The geology was rated/weighted based on influence on groundwater occurrence, texture, structure (field observation of fracture, discontinuity), end product of weathering, resistance to weathering, and mineralogy

$$\mathrm{GW}=f\left(\mathrm{WT},\mathrm{ WR},\mathrm{ OT},\mathrm{ TR},\mathrm{ TM},\mathrm{ RC},\mathrm{ FC},\mathrm{ GL}\right).$$

Therefore the GWPIV was determined using the expression below:

GWPIV = \({\mathrm{WT}}_{w}{\mathrm{WT}}_{r}+ {\mathrm{WR}}_{w}{\mathrm{WR}}_{r}+ {\mathrm{OT}}_{w}{\mathrm{OT}}_{r}+{\mathrm{TR}}_{w}{\mathrm{TR}}_{r}+{\mathrm{TM}}_{w}{\mathrm{TM}}_{r}+ {\mathrm{RC}}_{w}{\mathrm{RC}}_{r}+ {\mathrm{FC}}_{w}{\mathrm{FC}}_{r}.\)

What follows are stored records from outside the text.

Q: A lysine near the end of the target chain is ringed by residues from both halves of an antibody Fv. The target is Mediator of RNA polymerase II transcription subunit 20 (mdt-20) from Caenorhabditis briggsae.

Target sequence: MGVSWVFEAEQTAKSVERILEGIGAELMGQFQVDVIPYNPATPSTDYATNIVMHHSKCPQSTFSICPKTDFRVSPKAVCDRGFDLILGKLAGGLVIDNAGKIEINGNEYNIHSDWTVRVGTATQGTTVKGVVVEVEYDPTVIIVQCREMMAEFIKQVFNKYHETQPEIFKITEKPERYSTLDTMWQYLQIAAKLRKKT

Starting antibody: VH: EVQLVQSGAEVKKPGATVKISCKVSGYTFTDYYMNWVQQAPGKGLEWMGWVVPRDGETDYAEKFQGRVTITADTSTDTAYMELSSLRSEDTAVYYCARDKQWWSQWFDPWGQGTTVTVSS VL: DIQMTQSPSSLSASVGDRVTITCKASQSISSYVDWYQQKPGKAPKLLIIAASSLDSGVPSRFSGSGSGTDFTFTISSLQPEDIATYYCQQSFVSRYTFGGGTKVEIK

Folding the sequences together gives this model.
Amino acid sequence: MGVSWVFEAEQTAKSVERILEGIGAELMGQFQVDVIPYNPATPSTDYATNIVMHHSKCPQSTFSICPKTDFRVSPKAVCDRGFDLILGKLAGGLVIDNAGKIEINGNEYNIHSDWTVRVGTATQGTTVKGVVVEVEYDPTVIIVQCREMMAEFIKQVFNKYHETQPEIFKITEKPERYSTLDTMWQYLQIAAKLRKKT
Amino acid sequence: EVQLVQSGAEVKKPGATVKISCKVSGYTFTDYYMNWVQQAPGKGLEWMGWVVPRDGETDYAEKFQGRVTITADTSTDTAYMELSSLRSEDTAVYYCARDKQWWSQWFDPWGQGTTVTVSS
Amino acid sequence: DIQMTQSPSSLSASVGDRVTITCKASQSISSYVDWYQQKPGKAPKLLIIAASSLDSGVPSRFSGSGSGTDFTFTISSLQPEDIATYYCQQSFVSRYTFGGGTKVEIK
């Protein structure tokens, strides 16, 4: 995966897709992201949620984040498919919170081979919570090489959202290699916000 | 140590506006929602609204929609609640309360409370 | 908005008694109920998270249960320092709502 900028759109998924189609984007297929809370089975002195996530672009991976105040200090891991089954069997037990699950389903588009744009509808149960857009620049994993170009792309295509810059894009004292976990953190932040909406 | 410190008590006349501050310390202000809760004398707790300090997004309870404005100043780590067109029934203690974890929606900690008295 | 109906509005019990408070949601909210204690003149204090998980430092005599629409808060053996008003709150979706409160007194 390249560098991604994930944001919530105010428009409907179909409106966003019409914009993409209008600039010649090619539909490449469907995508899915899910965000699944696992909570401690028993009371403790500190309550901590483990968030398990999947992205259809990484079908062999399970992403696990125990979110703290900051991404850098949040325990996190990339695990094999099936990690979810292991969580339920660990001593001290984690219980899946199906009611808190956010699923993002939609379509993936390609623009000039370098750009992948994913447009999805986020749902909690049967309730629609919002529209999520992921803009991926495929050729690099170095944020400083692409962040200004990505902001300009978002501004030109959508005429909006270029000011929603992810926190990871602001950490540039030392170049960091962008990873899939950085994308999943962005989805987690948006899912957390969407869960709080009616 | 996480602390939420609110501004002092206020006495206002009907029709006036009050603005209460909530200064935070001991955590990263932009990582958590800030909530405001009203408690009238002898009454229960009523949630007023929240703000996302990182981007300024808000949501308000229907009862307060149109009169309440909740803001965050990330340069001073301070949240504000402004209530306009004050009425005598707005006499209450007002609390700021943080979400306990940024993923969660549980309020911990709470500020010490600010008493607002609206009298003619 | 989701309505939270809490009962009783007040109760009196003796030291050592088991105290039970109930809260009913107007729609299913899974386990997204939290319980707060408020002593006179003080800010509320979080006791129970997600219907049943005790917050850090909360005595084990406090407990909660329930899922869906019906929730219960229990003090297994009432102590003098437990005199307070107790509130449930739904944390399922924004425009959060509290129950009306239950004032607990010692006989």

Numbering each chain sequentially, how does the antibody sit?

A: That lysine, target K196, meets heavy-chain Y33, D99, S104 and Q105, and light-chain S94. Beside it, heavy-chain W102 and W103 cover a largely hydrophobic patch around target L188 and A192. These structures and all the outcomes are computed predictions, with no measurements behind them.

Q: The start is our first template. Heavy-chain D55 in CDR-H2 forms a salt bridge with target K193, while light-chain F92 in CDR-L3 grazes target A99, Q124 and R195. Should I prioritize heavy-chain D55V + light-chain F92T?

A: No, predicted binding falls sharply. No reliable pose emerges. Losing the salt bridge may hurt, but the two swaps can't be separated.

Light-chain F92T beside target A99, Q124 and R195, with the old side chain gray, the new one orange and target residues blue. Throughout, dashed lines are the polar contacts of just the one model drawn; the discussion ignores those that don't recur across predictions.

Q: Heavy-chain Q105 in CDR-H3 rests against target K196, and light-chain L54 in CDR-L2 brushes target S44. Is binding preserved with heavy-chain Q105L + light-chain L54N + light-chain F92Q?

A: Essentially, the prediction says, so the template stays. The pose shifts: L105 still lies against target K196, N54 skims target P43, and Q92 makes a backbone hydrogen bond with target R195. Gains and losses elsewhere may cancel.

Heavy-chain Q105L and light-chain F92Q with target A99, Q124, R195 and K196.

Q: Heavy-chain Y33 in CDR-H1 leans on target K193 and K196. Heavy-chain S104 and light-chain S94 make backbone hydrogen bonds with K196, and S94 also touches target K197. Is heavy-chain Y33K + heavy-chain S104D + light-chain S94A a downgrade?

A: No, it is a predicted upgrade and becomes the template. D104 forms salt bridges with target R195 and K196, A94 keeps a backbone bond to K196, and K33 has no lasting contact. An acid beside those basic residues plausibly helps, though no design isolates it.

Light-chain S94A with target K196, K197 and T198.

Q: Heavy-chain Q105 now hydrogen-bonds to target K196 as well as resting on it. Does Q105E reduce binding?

The GWPIV was rated as low: 0.0–4.0; moderate: 4.0–6.0; and high: 6.0–10.0. Consequently the GWPIV obtained ranges from 2.80 (VES 70)–7.73 (VES 56) with an average of 5.04 indicating a moderate potential. The developed groundwater potential map (Fig. 11) showed predominant moderate potential with aquifers underlain by older granite, coarse to porphyritic biotite-hornblende granite, and migmatite have better hydrogeological significance in the study area.

Fig. 11
figure 11

Groundwater potential map generated from the GWPIV

Conclusion

The study demonstrated the significance of integrated methods in groundwater assessment/aquifer delineation; especially in the basement complex of southwestern Nigeria where groundwater yield and acculation depends on many indices/factors. Consequently the VES was complemented with in-situ pumping test and hydrogeological parameters measurement coupled with detailed geological mapping. The study showed that the area exhibits low–moderate groundwater potential with high risk of contamination. The weathered layer (major) and confined fracture basement (minor) are the water bearing units, with the weathered layer average resistivity of 301 Ω m signifying clayey-sand signature. The confined fracture aquifer was not widespread as it was only delineated under VES 32. In conlusion subsoil underlain by older granite, coarse to porphyritic biotite-hornblende granite, and migmatite have better hydrogeological importance in the study area, while formation factor and hydraulic conductivity showed weakly positive correlation coefficient. Based on the model map, which synthesis all the hydrogeological parameters, the groundwater potentiality of the study area is generally moderate with thin vadose zone highly vulnerable to contamination with sand-clay composition.